The Moron and his moron cohort used to say that ours was a "mature economy" so do not expect our 'mature economy' to achieve high growth rates anymore. Pi dah mabuk. Kepala bapak hang.  Malaysia is now a Third World country with strong Third World characteristics - corruption, lethargy, stupid leadership, etc which delivers weak economic growth. 

We have to liberalise, deregulate and open up our banking and financial sector ASAP.  If we do not do this on an urgent basis, we will NOT be able to generate sufficient economic growth.

Without strong economic growth, there will be higher and higher unemployment, especially among the Malays. Melayu miskin dulu.

And whatever economic growth we have will be property, construction, property, construction, real estate, property, construction, oil palm, mini markets, super markets, burgers, house cleaning services and other such industries that will employ the Banglas, Indons, Myanmars, Nepalis etc.

2000 loans of RM100,000 each to 2000 different SMEs will probably create much more economic activity, employment and economic trickle down effects in the country than one huge corporate loan of RM200 million. 

We have to replicate the banking and financial system which we already had that was very successful and which created so much economic growth in the economy.
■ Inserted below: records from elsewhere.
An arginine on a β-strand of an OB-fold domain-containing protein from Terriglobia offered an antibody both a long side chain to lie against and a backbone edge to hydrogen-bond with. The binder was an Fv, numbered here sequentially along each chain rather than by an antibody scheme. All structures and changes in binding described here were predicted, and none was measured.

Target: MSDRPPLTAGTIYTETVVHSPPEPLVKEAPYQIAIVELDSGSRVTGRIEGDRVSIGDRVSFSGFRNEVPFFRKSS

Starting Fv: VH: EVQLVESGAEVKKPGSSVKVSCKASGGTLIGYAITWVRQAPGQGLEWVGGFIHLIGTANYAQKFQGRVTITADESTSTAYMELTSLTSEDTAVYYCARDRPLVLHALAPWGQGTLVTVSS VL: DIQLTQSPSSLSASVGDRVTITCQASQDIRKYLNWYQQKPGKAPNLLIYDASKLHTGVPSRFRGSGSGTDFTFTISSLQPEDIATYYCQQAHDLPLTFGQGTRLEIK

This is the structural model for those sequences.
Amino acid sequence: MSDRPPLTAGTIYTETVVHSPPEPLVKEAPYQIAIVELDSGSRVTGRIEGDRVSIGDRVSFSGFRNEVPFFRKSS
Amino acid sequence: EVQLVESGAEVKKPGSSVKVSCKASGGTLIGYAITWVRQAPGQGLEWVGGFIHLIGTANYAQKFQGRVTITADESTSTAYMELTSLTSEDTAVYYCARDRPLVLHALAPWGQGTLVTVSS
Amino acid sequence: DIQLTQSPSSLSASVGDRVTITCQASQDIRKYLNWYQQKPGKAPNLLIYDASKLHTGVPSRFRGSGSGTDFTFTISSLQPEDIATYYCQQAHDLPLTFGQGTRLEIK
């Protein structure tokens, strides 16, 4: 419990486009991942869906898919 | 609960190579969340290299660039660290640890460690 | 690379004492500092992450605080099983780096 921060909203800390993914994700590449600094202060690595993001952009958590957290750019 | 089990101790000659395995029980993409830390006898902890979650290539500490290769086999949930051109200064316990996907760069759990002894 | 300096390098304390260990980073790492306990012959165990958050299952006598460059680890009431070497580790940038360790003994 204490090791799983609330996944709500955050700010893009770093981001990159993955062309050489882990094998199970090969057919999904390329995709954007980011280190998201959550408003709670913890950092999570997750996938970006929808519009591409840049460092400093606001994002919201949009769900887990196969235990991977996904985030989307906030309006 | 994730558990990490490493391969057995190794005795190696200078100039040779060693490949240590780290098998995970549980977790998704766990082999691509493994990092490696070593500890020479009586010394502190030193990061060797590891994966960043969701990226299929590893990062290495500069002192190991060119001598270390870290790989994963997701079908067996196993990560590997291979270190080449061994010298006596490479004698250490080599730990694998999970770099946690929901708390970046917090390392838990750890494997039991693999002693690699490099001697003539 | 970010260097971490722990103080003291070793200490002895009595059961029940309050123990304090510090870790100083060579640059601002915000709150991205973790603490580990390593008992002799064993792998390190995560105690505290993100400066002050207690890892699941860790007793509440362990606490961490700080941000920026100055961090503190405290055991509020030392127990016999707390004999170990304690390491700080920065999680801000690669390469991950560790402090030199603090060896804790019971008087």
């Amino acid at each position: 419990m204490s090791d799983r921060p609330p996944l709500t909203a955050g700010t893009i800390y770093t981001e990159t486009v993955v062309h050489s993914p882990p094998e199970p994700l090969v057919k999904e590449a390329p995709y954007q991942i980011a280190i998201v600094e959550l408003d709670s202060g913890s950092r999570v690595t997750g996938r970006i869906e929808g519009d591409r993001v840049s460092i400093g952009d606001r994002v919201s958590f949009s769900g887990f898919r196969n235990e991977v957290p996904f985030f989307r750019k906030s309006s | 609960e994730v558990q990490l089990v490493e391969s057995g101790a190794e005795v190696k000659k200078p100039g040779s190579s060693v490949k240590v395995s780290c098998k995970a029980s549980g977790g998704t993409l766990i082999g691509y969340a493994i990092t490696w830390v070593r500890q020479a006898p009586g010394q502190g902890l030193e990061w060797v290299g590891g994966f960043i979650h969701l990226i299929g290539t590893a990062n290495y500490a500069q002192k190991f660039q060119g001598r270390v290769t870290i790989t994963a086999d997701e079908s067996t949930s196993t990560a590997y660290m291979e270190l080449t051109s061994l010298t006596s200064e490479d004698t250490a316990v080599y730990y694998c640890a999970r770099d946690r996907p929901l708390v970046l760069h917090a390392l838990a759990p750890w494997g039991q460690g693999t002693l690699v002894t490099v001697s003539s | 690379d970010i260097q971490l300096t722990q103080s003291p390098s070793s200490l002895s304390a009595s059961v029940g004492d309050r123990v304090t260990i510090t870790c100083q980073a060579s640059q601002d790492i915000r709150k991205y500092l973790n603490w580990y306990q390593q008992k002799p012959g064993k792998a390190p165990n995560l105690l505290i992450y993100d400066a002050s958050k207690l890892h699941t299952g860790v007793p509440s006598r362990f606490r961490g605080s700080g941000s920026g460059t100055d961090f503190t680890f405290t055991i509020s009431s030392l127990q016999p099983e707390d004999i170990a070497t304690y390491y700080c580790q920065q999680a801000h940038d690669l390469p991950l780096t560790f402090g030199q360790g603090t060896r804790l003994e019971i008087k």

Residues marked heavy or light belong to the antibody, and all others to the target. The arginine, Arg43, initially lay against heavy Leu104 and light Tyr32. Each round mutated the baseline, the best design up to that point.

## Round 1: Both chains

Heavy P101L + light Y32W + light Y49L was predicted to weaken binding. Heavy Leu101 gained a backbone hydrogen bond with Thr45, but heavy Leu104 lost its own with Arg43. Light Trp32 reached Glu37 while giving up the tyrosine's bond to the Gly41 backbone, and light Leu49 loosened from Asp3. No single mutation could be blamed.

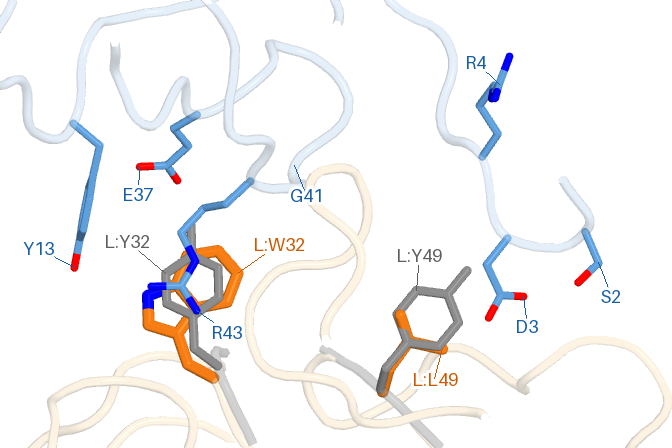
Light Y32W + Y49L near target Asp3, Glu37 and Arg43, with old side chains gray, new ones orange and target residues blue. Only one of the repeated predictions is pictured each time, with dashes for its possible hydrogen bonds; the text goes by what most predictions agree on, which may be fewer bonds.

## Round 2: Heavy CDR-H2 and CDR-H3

So please deregulate the banking and financial services industry.  Let there be much, much more banks, (small banks, medium sized banks, large banks, finance companies, credit companies, etc).

We also need to create specialised housing banks which can focus on home mortgages.

We can have regional banks - limited by region (say Perlis, Kedah, Penang) or Selangor or Perak etc.  

The difference being their capital requirements can be made smaller.  If you have less capital but you want to run a bank then you can get a bank license which is restricted to a smaller region like just one or two States.   This is a very old model that has been implemented very successfully in the United States. 

What I am saying is that we have to think outside the box.  Malaysia will NEVER achieve high rates of GDP growth again if we do not liberalise the banking and financial sector.  I am 100% certain of this.